(Excerpts from a dataset)
#####

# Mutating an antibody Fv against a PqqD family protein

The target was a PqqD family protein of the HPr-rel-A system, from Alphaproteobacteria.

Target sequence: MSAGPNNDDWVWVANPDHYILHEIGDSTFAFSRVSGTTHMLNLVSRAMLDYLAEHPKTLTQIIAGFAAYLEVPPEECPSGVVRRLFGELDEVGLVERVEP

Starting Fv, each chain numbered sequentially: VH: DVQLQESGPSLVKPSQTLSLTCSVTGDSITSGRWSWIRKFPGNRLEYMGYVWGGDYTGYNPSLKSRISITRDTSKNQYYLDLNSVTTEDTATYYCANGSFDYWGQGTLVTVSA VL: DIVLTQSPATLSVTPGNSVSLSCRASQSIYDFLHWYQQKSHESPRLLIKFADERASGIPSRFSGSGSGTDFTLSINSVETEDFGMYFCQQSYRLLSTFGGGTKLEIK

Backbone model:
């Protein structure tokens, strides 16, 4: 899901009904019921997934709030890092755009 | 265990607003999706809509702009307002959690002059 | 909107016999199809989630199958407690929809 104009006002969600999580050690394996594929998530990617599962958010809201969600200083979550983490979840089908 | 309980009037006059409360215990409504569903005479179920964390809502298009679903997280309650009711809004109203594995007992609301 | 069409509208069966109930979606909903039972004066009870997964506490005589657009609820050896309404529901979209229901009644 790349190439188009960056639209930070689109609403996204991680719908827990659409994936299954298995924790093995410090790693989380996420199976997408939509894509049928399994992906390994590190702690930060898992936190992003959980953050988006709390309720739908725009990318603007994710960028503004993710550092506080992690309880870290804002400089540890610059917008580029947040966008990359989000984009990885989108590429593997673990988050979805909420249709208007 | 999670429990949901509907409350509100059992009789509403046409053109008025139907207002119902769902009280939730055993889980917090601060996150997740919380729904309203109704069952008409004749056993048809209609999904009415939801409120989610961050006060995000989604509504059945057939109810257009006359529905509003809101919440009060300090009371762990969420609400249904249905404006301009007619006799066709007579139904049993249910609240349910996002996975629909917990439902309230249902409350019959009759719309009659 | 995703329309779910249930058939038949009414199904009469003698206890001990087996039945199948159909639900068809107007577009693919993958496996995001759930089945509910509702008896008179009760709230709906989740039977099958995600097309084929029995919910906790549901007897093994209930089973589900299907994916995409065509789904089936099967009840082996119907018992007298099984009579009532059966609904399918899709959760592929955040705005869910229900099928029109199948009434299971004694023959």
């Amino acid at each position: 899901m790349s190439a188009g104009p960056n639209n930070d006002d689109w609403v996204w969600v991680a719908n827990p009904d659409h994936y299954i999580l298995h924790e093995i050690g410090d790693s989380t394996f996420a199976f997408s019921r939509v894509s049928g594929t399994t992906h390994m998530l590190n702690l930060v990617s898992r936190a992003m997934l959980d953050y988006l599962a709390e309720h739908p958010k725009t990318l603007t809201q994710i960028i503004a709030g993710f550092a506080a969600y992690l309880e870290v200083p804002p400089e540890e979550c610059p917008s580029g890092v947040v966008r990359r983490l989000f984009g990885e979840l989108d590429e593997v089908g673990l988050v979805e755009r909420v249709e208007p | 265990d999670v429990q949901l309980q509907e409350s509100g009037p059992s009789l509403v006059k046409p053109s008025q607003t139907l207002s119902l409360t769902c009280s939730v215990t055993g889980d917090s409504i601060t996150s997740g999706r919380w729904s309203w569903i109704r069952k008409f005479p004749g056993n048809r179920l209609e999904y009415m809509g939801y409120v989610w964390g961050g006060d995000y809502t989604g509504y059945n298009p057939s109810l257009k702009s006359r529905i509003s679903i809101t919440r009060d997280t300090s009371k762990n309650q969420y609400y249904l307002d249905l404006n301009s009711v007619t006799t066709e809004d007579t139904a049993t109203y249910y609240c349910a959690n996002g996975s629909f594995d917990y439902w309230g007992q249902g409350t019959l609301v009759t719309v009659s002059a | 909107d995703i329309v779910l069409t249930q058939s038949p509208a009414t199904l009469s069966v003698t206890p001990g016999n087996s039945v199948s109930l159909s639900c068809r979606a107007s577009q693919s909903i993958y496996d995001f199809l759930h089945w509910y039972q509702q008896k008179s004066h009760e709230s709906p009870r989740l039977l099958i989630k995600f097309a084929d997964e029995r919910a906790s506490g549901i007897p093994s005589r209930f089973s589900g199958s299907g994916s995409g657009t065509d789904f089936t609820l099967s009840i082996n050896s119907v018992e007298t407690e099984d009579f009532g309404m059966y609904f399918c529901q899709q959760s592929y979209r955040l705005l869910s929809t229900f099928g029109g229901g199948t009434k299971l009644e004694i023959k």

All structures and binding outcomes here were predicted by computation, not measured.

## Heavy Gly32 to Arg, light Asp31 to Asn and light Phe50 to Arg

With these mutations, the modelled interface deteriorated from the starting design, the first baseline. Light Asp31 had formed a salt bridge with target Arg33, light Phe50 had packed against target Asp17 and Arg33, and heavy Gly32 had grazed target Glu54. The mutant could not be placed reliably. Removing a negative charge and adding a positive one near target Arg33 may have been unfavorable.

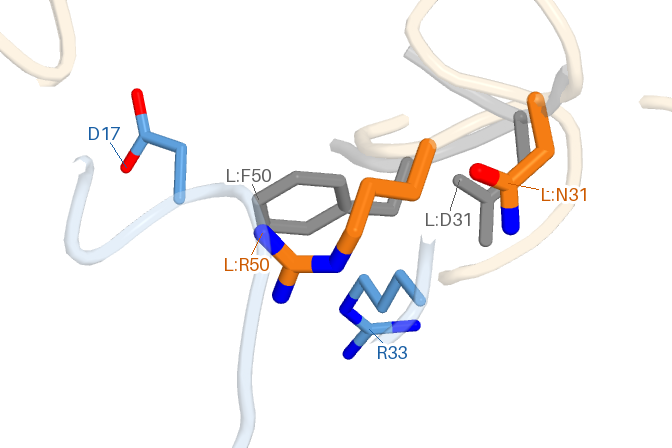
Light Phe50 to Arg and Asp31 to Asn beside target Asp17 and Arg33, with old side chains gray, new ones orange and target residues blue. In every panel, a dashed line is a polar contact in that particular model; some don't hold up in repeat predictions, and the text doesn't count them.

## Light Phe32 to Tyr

#####

Try it:
Write out each entry exactly as given, but skip the pictures.

Solution to the exercise:
# Mutating an antibody Fv against a PqqD family protein

The target was a PqqD family protein of the HPr-rel-A system, from Alphaproteobacteria.

Target sequence: MSAGPNNDDWVWVANPDHYILHEIGDSTFAFSRVSGTTHMLNLVSRAMLDYLAEHPKTLTQIIAGFAAYLEVPPEECPSGVVRRLFGELDEVGLVERVEP

Starting Fv, each chain numbered sequentially: VH: DVQLQESGPSLVKPSQTLSLTCSVTGDSITSGRWSWIRKFPGNRLEYMGYVWGGDYTGYNPSLKSRISITRDTSKNQYYLDLNSVTTEDTATYYCANGSFDYWGQGTLVTVSA VL: DIVLTQSPATLSVTPGNSVSLSCRASQSIYDFLHWYQQKSHESPRLLIKFADERASGIPSRFSGSGSGTDFTLSINSVETEDFGMYFCQQSYRLLSTFGGGTKLEIK

Backbone model:
């Protein structure tokens, strides 16, 4: 899901009904019921997934709030890092755009 | 265990607003999706809509702009307002959690002059 | 909107016999199809989630199958407690929809 104009006002969600999580050690394996594929998530990617599962958010809201969600200083979550983490979840089908 | 309980009037006059409360215990409504569903005479179920964390809502298009679903997280309650009711809004109203594995007992609301 | 069409509208069966109930979606909903039972004066009870997964506490005589657009609820050896309404529901979209229901009644 790349190439188009960056639209930070689109609403996204991680719908827990659409994936299954298995924790093995410090790693989380996420199976997408939509894509049928399994992906390994590190702690930060898992936190992003959980953050988006709390309720739908725009990318603007994710960028503004993710550092506080992690309880870290804002400089540890610059917008580029947040966008990359989000984009990885989108590429593997673990988050979805909420249709208007 | 999670429990949901509907409350509100059992009789509403046409053109008025139907207002119902769902009280939730055993889980917090601060996150997740919380729904309203109704069952008409004749056993048809209609999904009415939801409120989610961050006060995000989604509504059945057939109810257009006359529905509003809101919440009060300090009371762990969420609400249904249905404006301009007619006799066709007579139904049993249910609240349910996002996975629909917990439902309230249902409350019959009759719309009659 | 995703329309779910249930058939038949009414199904009469003698206890001990087996039945199948159909639900068809107007577009693919993958496996995001759930089945509910509702008896008179009760709230709906989740039977099958995600097309084929029995919910906790549901007897093994209930089973589900299907994916995409065509789904089936099967009840082996119907018992007298099984009579009532059966609904399918899709959760592929955040705005869910229900099928029109199948009434299971004694023959």
């Amino acid at each position: 899901m790349s190439a188009g104009p960056n639209n930070d006002d689109w609403v996204w969600v991680a719908n827990p009904d659409h994936y299954i999580l298995h924790e093995i050690g410090d790693s989380t394996f996420a199976f997408s019921r939509v894509s049928g594929t399994t992906h390994m998530l590190n702690l930060v990617s898992r936190a992003m997934l959980d953050y988006l599962a709390e309720h739908p958010k725009t990318l603007t809201q994710i960028i503004a709030g993710f550092a506080a969600y992690l309880e870290v200083p804002p400089e540890e979550c610059p917008s580029g890092v947040v966008r990359r983490l989000f984009g990885e979840l989108d590429e593997v089908g673990l988050v979805e755009r909420v249709e208007p | 265990d999670v429990q949901l309980q509907e409350s509100g009037p059992s009789l509403v006059k046409p053109s008025q607003t139907l207002s119902l409360t769902c009280s939730v215990t055993g889980d917090s409504i601060t996150s997740g999706r919380w729904s309203w569903i109704r069952k008409f005479p004749g056993n048809r179920l209609e999904y009415m809509g939801y409120v989610w964390g961050g006060d995000y809502t989604g509504y059945n298009p057939s109810l257009k702009s006359r529905i509003s679903i809101t919440r009060d997280t300090s009371k762990n309650q969420y609400y249904l307002d249905l404006n301009s009711v007619t006799t066709e809004d007579t139904a049993t109203y249910y609240c349910a959690n996002g996975s629909f594995d917990y439902w309230g007992q249902g409350t019959l609301v009759t719309v009659s002059a | 909107d995703i329309v779910l069409t249930q058939s038949p509208a009414t199904l009469s069966v003698t206890p001990g016999n087996s039945v199948s109930l159909s639900c068809r979606a107007s577009q693919s909903i993958y496996d995001f199809l759930h089945w509910y039972q509702q008896k008179s004066h009760e709230s709906p009870r989740l039977l099958i989630k995600f097309a084929d997964e029995r919910a906790s506490g549901i007897p093994s005589r209930f089973s589900g199958s299907g994916s995409g657009t065509d789904f089936t609820l099967s009840i082996n050896s119907v018992e007298t407690e099984d009579f009532g309404m059966y609904f399918c529901q899709q959760s592929y979209r955040l705005l869910s929809t229900f099928g029109g229901g199948t009434k299971l009644e004694i023959k």

All structures and binding outcomes here were predicted by computation, not measured.

## Heavy Gly32 to Arg, light Asp31 to Asn and light Phe50 to Arg

With these mutations, the modelled interface deteriorated from the starting design, the first baseline. Light Asp31 had formed a salt bridge with target Arg33, light Phe50 had packed against target Asp17 and Arg33, and heavy Gly32 had grazed target Glu54. The mutant could not be placed reliably. Removing a negative charge and adding a positive one near target Arg33 may have been unfavorable.

Light Phe50 to Arg and Asp31 to Asn beside target Asp17 and Arg33, with old side chains gray, new ones orange and target residues blue. In every panel, a dashed line is a polar contact in that particular model; some don't hold up in repeat predictions, and the text doesn't count them.

## Light Phe32 to Tyr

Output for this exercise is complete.